O motoboy, jaqueta de couro e botinas, mimetiza uma jogada de futebol americano. Com seu capacete reluzente enquadra o corpo forte e, como um “kicker” desfere um violento chute no corpo do rapaz. Pelo acúmulo de pessoas que agora envolvem a cena, não pude ver onde o impiedoso pontapé o atingiu. Escuto um grito surdo, seguido de gargalhadas e comentários jocosos e histéricos. Mais de 20 pessoas agora cercam o menino, cujo corpo desapareceu, envolto pela turba.

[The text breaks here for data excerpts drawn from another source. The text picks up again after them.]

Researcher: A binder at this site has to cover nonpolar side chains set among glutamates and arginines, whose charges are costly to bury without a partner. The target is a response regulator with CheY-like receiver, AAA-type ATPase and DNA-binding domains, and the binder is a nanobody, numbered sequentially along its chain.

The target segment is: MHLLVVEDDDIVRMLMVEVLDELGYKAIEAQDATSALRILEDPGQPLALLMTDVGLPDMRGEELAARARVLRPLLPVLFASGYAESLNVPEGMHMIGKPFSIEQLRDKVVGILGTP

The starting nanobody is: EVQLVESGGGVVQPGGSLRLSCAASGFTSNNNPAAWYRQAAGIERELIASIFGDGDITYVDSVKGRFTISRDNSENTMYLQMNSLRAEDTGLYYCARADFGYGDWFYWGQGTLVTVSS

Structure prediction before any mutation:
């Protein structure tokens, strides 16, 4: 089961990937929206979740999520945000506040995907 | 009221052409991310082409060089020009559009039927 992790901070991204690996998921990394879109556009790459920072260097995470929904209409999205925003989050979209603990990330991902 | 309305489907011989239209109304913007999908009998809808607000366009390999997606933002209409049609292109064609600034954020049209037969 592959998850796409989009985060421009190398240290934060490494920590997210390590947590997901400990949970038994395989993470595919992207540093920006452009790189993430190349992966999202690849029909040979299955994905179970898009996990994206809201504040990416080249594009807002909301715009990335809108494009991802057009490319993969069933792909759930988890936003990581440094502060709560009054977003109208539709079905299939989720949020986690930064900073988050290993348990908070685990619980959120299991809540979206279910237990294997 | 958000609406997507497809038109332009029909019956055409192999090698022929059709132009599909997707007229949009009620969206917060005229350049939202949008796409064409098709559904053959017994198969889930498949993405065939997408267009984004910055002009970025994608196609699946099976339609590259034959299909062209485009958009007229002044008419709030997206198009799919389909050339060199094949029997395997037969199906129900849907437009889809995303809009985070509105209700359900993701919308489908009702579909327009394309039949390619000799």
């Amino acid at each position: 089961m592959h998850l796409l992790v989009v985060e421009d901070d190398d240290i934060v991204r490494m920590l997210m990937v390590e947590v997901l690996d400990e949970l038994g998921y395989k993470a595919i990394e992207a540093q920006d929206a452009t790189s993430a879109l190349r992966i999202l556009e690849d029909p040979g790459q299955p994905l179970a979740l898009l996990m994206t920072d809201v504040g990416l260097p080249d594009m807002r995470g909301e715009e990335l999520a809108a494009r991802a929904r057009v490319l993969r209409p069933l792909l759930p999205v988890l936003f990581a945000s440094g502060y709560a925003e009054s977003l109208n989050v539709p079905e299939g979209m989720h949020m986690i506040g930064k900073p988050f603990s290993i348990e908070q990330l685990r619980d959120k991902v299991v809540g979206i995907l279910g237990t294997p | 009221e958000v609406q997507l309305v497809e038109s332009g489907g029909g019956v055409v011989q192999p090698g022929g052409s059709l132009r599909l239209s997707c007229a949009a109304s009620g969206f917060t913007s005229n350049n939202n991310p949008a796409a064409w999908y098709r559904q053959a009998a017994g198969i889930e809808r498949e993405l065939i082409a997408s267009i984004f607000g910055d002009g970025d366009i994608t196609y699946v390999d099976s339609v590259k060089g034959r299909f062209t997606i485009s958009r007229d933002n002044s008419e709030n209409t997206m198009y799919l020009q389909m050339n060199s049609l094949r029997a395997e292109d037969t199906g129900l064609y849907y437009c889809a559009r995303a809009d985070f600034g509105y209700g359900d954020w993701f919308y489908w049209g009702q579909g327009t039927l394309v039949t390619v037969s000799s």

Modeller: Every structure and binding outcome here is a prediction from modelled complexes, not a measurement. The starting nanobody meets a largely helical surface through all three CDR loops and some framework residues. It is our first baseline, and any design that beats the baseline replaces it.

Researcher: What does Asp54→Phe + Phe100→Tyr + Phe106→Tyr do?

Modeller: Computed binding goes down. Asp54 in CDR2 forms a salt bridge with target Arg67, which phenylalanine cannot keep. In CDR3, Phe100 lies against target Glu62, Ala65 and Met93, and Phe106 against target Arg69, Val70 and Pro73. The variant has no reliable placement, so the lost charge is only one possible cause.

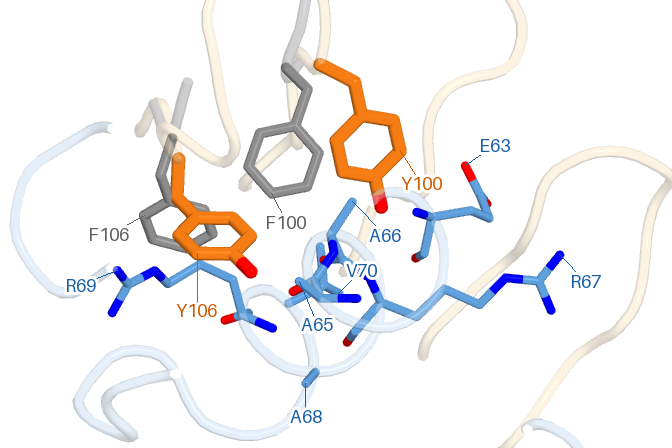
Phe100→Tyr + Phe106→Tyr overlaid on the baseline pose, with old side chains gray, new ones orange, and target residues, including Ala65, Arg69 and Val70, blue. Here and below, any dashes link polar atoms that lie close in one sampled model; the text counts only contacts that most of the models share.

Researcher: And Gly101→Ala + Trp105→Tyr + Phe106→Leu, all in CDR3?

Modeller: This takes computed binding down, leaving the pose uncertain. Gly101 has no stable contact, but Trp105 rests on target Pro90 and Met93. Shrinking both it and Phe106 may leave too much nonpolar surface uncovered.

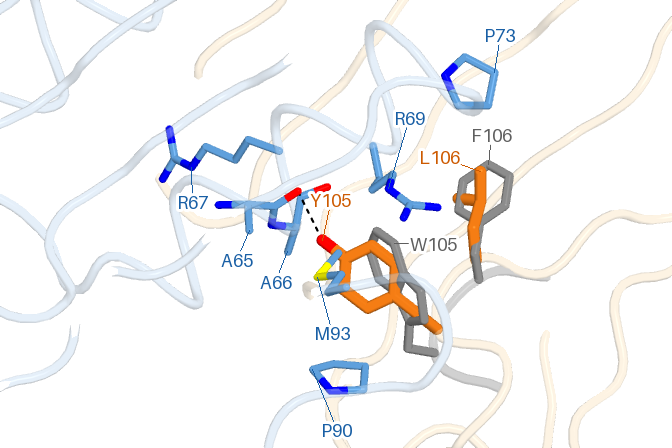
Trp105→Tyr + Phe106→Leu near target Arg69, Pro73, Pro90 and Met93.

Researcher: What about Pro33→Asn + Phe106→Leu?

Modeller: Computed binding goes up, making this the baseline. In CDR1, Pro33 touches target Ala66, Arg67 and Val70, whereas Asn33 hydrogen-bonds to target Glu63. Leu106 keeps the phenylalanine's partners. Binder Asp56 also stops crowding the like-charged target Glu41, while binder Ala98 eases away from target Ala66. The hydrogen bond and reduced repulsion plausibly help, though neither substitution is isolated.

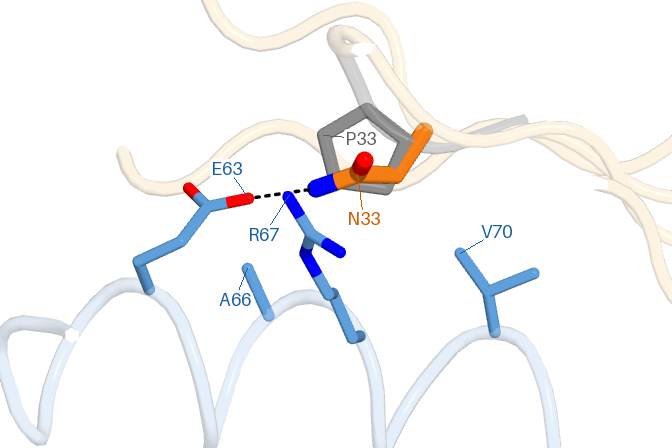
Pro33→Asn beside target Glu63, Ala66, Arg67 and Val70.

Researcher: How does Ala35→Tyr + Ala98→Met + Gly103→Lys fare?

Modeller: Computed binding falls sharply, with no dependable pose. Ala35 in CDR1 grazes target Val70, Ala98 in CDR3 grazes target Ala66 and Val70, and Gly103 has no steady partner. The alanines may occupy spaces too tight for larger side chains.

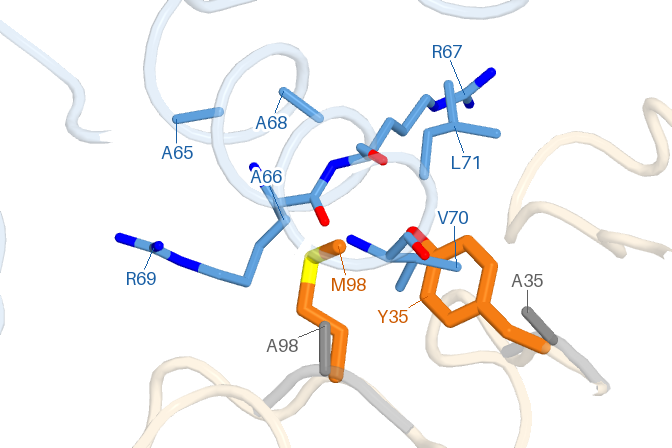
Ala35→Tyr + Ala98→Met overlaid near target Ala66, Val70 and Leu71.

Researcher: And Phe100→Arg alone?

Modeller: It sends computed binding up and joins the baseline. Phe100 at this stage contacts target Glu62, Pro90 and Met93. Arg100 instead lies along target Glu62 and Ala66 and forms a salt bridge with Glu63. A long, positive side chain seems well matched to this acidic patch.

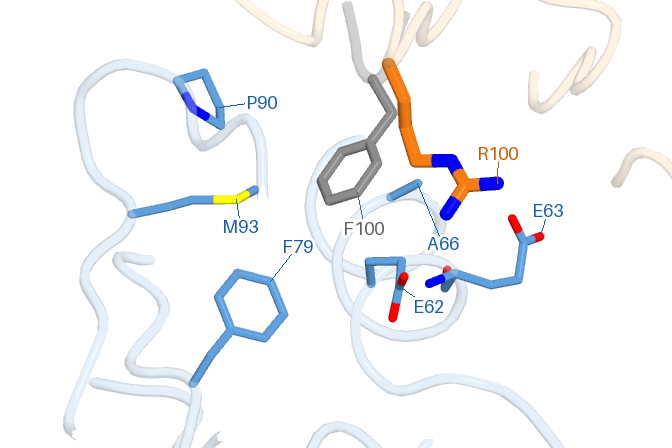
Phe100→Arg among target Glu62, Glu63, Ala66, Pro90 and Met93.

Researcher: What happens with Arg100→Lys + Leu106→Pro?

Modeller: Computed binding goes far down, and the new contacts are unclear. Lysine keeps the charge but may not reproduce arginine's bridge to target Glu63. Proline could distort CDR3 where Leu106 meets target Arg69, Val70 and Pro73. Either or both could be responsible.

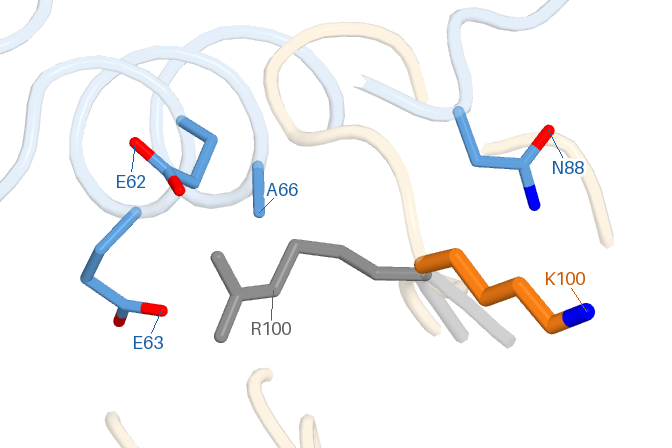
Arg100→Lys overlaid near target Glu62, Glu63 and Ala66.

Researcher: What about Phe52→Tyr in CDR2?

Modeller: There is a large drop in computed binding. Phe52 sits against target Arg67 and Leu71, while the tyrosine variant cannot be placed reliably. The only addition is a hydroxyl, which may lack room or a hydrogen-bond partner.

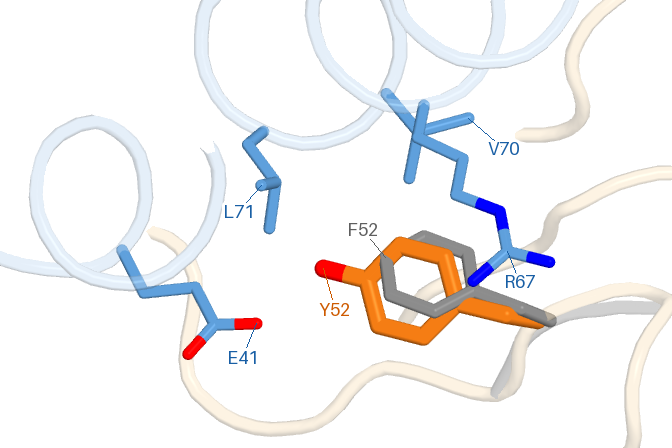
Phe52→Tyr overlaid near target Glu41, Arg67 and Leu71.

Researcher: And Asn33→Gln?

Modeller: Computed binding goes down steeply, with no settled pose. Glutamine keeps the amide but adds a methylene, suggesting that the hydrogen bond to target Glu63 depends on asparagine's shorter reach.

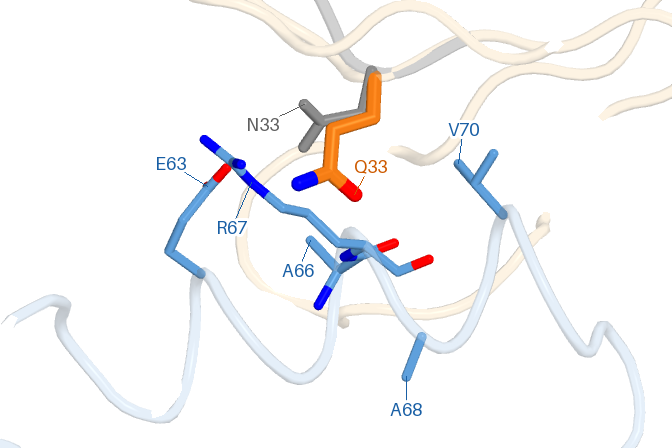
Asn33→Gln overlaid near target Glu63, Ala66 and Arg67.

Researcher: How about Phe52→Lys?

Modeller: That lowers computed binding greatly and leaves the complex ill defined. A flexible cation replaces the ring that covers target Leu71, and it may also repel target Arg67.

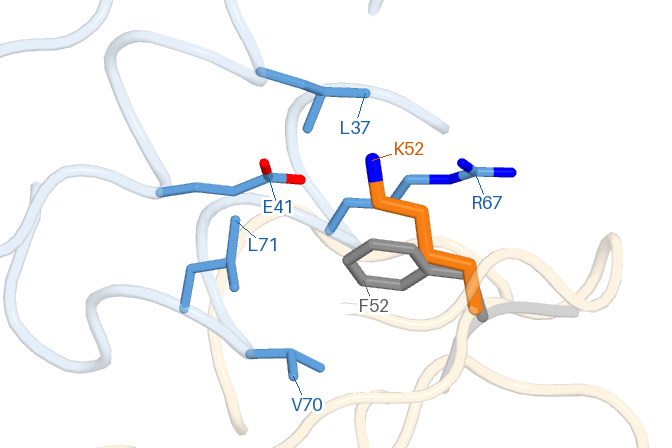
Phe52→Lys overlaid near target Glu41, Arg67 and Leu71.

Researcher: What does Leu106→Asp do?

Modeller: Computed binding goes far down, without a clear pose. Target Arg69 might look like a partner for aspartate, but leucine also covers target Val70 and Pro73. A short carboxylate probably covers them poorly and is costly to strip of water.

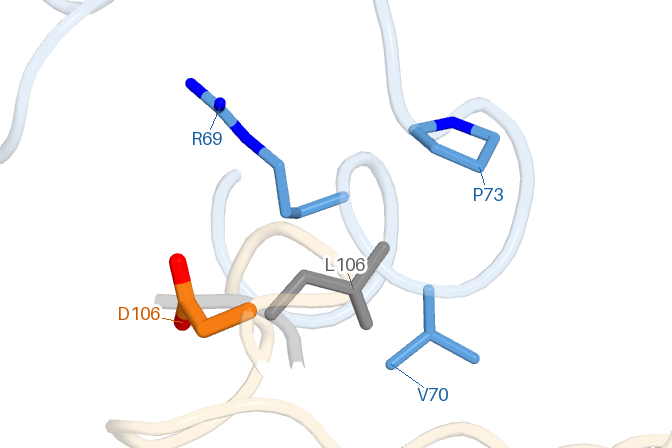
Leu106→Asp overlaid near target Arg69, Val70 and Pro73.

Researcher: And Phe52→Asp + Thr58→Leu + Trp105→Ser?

Passam-se alguns minutos e uma senhora tenta me explicar os detalhes do roubo, mas é interrompida por um senhor de uns 65 anos que, com um sorriso nos lábios, dispara: “Esse aí não rouba mais”.
“Quebraram a perna dele, continua. Chutaram a perna do ladrão até quebrar. Partiram ela no meio“. Era indisfarçável o prazer estampado em seu rosto ao relatar a pequena chacina, o linchamento que ofereceu um pouco de diversão às pessoas de bem que circulavam no entorno da cafeteria.
O povo continuava em volta, e por vezes eu escutava os gritos do rapaz. As pessoas se amontoavam em torno do seu corpo roto, enquanto esperavam a polícia, paradoxalmente a única esperança que o pobre ladrão tinha de estancar o linchamento.
“Tá lá o corpo estendido no chão
Em vez de rosto a foto de um gol
Em vez de reza a praga de alguém
E um silêncio servindo de amém.”
A barbárie, entre gritos e sussurros, espreita em qualquer esquina, bastando para isso que o mundo lhe ofereça uma forma de pegar carona no ódio alheio.